* Work instruction
The number of lines containing the word "pyrophosphatase" is all you should give; count them in the records below.

Segment Start: Information

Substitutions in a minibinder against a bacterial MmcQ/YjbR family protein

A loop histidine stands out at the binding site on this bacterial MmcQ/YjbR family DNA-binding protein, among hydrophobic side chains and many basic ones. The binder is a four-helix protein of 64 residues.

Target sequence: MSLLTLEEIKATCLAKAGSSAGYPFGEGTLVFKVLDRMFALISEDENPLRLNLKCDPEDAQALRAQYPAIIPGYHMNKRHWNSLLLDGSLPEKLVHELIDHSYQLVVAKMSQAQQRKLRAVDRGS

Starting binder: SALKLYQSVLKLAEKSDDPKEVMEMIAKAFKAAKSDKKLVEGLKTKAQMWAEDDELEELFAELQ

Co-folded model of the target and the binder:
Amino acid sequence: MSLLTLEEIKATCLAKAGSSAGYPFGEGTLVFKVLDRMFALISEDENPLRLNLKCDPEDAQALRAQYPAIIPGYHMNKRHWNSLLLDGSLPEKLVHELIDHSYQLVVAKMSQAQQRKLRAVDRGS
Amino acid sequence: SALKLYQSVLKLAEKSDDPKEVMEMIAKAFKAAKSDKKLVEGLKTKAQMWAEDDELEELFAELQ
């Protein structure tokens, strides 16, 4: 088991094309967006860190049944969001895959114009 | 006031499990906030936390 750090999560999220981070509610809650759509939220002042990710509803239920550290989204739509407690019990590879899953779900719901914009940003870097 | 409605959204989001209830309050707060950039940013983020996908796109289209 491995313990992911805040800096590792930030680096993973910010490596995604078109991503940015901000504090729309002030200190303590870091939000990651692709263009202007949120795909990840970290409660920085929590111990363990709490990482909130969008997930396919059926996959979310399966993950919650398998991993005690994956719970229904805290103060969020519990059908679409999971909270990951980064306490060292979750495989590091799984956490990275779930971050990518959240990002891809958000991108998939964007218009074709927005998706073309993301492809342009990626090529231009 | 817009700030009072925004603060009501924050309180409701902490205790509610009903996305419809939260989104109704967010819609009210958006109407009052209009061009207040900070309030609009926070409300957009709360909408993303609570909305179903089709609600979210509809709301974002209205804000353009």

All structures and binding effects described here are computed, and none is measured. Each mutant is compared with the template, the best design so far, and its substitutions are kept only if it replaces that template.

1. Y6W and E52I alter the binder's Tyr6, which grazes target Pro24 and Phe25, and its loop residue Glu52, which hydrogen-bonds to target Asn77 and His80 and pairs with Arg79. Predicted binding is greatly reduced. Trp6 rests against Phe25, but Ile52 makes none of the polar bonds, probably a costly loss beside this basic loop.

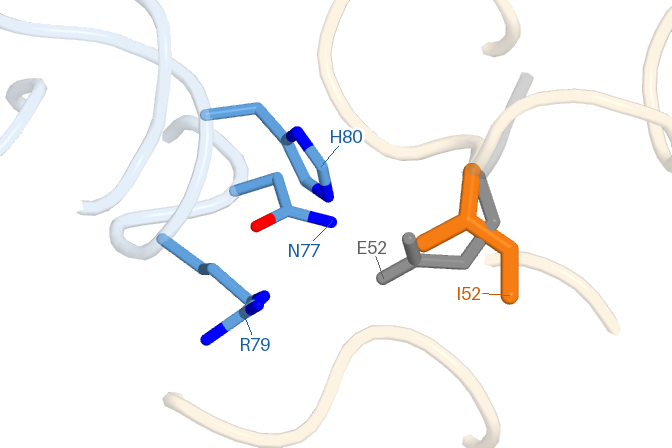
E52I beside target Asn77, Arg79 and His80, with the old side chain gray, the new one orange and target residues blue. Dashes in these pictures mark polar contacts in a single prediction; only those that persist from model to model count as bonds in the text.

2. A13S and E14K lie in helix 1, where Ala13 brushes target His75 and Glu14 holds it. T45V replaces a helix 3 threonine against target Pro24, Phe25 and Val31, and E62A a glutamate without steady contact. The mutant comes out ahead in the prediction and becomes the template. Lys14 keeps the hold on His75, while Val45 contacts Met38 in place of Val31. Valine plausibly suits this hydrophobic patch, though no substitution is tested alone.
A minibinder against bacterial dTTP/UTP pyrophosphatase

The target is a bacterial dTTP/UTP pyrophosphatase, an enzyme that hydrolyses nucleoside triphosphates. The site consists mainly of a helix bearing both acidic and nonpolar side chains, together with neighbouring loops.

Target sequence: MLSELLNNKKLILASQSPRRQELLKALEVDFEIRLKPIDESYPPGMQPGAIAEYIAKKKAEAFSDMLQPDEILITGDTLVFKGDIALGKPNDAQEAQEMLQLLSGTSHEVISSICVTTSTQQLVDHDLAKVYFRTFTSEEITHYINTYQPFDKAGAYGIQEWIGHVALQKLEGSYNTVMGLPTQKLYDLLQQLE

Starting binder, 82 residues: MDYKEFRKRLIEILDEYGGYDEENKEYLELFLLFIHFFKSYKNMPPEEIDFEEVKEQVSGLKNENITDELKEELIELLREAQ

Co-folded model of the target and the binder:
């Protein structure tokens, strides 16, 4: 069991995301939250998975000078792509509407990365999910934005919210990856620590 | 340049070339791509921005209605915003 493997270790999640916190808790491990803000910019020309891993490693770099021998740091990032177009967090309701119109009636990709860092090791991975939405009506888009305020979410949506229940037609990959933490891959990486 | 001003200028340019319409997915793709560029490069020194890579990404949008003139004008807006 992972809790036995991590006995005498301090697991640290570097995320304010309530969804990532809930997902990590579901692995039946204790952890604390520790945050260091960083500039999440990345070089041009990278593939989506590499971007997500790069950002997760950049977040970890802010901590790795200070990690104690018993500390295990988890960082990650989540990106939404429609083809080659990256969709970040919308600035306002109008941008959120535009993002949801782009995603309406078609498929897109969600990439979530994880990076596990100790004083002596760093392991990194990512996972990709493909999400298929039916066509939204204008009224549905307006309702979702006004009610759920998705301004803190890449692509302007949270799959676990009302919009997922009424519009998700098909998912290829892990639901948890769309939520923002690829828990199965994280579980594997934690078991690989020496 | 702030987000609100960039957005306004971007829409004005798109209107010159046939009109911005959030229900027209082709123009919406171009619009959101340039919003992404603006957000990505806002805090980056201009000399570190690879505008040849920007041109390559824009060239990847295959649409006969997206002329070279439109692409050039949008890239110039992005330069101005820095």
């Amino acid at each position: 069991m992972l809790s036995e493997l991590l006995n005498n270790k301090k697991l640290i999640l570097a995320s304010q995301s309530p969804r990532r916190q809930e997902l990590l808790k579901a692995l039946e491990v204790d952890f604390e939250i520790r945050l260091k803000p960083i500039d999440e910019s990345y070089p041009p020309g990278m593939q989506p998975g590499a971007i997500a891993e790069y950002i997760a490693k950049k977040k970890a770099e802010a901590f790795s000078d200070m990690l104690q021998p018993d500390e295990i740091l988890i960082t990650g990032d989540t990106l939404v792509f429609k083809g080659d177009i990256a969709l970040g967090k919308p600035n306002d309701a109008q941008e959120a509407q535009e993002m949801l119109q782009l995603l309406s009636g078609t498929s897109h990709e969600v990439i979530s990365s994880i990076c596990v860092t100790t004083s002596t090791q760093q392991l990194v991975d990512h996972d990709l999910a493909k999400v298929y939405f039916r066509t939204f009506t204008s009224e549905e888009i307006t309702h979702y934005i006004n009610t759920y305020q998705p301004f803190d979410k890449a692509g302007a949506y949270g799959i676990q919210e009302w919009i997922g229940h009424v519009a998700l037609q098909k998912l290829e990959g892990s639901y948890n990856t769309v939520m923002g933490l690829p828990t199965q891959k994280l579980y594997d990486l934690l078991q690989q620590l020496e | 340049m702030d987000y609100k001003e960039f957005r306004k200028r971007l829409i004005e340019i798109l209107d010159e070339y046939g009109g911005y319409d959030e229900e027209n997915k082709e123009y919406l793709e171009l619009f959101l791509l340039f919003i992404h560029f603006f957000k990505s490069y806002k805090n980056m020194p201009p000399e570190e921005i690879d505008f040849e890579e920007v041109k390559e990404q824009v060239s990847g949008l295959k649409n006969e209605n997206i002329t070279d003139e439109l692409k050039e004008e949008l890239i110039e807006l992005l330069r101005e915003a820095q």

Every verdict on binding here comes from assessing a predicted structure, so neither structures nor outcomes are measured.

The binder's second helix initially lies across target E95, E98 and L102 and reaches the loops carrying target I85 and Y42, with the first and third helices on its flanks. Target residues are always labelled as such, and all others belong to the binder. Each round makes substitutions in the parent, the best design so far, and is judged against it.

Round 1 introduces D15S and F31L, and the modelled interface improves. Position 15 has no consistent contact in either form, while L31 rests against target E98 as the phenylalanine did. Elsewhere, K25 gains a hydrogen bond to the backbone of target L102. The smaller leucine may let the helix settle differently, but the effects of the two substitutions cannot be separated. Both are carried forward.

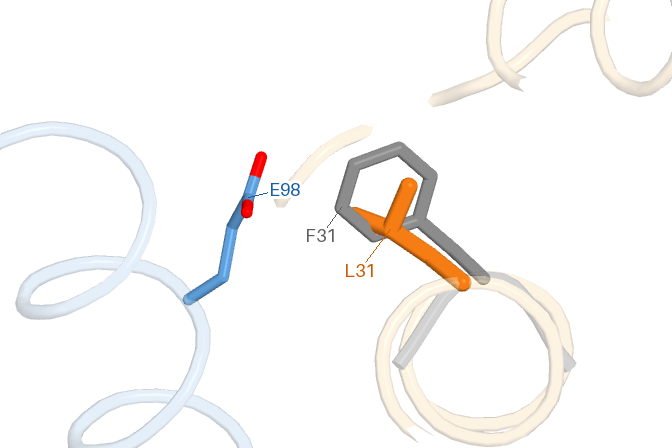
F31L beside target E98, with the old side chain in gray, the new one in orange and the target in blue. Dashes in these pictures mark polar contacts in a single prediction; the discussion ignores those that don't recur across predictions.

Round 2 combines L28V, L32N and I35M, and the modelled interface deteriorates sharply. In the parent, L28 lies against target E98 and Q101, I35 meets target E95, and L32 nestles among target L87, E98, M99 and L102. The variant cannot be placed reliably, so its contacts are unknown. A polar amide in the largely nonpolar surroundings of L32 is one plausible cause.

Segment End: Information

* Exercise response
2